秀光生を前に講演される鈴木共子さん。一人息子の零くんの等身大オブジェとともに。
 
   

命の尊さを心に訴えることで
理不尽な事件・事故をなくす活動を


 映画の上映後、鈴木さんは講話の中で、『生命のメッセージ展』について「刑法の厳罰化を求めるたけではなく、飲酒運転は人間としていけない行為だということを喚起させ、心に訴える活動をしなくてはならない」という切実な思いがあったことを話されました。

 「『生命のメッセージ展』を通して、生きたくても生きられなかった人たち、その一人ひとりを想像してほしい。事件・事故は決して他人事ではないということ、命はかけがえのないものだということを、知るのではなく感じてほしいのです。悲惨な事件や事故の現実を伝えているけれども、究極には“生きていることへの賛歌”なのです」

 “命はかけがえのないもの”ということを伝えていくため、“命”をキーワードに、映像、音楽、演劇など、さまざまな表現手段で発信していきたい、それが生涯を通しての夢だと鈴木さんはおっしゃいます。そこには亡くなられた一人息子の零くんへの思いが根底にありました。

 「亡くなってしまった息子には何をしてあげればよいのかと考えた末、私が生き生きと生きることが息子を幸せにすることにつながるんだということに気付きました。映画のタイトルにかけて言えば、私はゼロから、零くんからの風を受けて、夢を持って輝いて生きようと思っています」

 最後に鈴木さんから生徒たちへのメッセージが。

 「私が何より皆さんに伝えたい、お願いしたいことは、犠牲になった人たちの分まで精一杯生きるという誓いを立ててほしい。一人ひとりが誠実に精一杯生きるという思いを持っていたならば、犯罪、悪質な交通事故、いじめなど、そんなことは起きないんじゃないかと私は信じているのです。というよりも、祈りに似た気持ちを持っています」

事故のことを心に刻みながら
一日一日を精一杯生きていきたい


 I-Lion Dayの講話で貴重なお話をしてくださった鈴木さんに、秀光生を代表して、生徒会長の岩本くん(秀光5年)がお礼の言葉を述べました。

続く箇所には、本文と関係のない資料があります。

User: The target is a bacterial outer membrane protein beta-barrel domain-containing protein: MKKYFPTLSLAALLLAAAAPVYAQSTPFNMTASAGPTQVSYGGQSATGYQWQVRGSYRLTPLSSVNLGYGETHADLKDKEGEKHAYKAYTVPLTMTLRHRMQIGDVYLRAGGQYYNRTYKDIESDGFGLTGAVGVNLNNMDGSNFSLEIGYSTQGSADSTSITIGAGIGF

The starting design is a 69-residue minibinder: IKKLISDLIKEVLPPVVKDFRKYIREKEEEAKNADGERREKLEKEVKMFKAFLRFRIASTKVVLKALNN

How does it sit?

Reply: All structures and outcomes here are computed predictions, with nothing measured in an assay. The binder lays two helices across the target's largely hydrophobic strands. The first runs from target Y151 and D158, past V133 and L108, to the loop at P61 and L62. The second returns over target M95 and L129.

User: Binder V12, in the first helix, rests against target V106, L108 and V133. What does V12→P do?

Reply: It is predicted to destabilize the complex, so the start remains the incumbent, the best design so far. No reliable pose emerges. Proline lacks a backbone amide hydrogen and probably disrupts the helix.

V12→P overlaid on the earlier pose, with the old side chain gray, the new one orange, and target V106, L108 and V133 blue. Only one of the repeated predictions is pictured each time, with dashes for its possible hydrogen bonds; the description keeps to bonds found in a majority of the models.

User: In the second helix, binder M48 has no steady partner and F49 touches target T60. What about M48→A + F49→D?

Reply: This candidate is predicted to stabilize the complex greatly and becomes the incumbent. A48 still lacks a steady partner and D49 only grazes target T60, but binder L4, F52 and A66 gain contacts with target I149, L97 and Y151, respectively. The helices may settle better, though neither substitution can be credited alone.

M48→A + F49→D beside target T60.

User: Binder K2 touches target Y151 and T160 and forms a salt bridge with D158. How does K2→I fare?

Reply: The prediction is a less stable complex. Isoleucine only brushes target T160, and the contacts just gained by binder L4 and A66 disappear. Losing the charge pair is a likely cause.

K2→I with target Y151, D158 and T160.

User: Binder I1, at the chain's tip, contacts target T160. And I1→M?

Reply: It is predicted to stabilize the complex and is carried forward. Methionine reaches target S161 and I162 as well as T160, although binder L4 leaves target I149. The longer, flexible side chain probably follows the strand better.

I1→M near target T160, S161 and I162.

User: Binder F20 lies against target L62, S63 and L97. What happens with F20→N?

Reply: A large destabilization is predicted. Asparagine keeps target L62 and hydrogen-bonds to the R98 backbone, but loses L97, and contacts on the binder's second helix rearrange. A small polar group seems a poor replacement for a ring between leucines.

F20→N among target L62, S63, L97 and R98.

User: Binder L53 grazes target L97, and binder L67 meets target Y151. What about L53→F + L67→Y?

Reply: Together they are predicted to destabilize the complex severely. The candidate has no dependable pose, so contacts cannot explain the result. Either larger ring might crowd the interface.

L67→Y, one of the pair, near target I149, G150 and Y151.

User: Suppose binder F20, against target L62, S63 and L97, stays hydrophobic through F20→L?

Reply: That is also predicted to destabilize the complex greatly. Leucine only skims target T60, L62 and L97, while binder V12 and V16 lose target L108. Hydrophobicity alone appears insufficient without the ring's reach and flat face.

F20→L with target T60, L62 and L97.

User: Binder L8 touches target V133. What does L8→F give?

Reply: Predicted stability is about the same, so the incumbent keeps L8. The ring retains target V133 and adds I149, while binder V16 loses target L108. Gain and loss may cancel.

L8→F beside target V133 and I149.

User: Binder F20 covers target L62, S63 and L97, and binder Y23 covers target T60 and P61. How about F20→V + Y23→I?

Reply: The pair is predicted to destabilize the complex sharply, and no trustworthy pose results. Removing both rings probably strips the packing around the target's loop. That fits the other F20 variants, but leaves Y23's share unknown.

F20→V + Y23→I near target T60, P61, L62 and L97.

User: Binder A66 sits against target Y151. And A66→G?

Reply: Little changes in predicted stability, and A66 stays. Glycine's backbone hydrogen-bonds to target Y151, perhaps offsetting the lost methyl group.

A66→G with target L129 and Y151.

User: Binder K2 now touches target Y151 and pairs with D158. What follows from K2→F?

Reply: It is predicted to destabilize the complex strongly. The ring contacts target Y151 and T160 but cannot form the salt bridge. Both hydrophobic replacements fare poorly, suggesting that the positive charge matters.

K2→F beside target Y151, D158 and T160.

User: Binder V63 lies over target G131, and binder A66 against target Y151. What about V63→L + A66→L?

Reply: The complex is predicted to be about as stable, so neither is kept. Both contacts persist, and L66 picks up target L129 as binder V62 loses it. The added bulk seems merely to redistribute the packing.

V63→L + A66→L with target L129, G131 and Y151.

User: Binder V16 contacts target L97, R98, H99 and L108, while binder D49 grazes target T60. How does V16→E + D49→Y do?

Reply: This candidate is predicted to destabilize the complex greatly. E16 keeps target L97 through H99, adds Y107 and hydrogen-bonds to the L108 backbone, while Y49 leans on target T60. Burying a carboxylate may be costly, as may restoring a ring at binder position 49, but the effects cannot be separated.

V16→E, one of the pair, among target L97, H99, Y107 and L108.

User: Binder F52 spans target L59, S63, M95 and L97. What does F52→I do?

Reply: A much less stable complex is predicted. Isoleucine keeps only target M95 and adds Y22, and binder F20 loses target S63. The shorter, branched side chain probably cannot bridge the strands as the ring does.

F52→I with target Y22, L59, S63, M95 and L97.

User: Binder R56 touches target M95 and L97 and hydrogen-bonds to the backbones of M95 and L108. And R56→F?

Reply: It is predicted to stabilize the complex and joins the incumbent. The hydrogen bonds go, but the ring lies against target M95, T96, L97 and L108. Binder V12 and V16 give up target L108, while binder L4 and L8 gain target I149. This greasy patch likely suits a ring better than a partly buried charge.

 「私が秀光に入学したばかりの頃、同じ仙台育英学園に入学し、高校生活をスタートしたばかりで私たちと同じように未来のある仲間たちの命が一瞬で奪われてしまった事件にとても大きなショックを受けました。このような事故が二度と起こらないように一つ一つの行動に責任を持ち飲酒運転を絶対に許さないという覚悟のもと、日々過ごしていきたいと思います。そしてこのような事故が発生してしまったということをその場限りの話題で終わらせ風化させてしまうのではなく、日々胸の中に刻み、人のために何ができるか私達一人ひとりが社会に役立つことは何かを常に考えながら犠牲になった人たちの分まで精一杯生きていきたいと思います。本日は本当にありがとうございました」

※『生命のメッセージ展』
事件や事故などで理不尽に命を落としてしまった人たちの等身大オブジェと靴などの遺品の展示を通して「命の尊さ」を訴えるイベント。鈴木さんの呼び掛けで2001年から始まり、現在も全国各地で開催されています。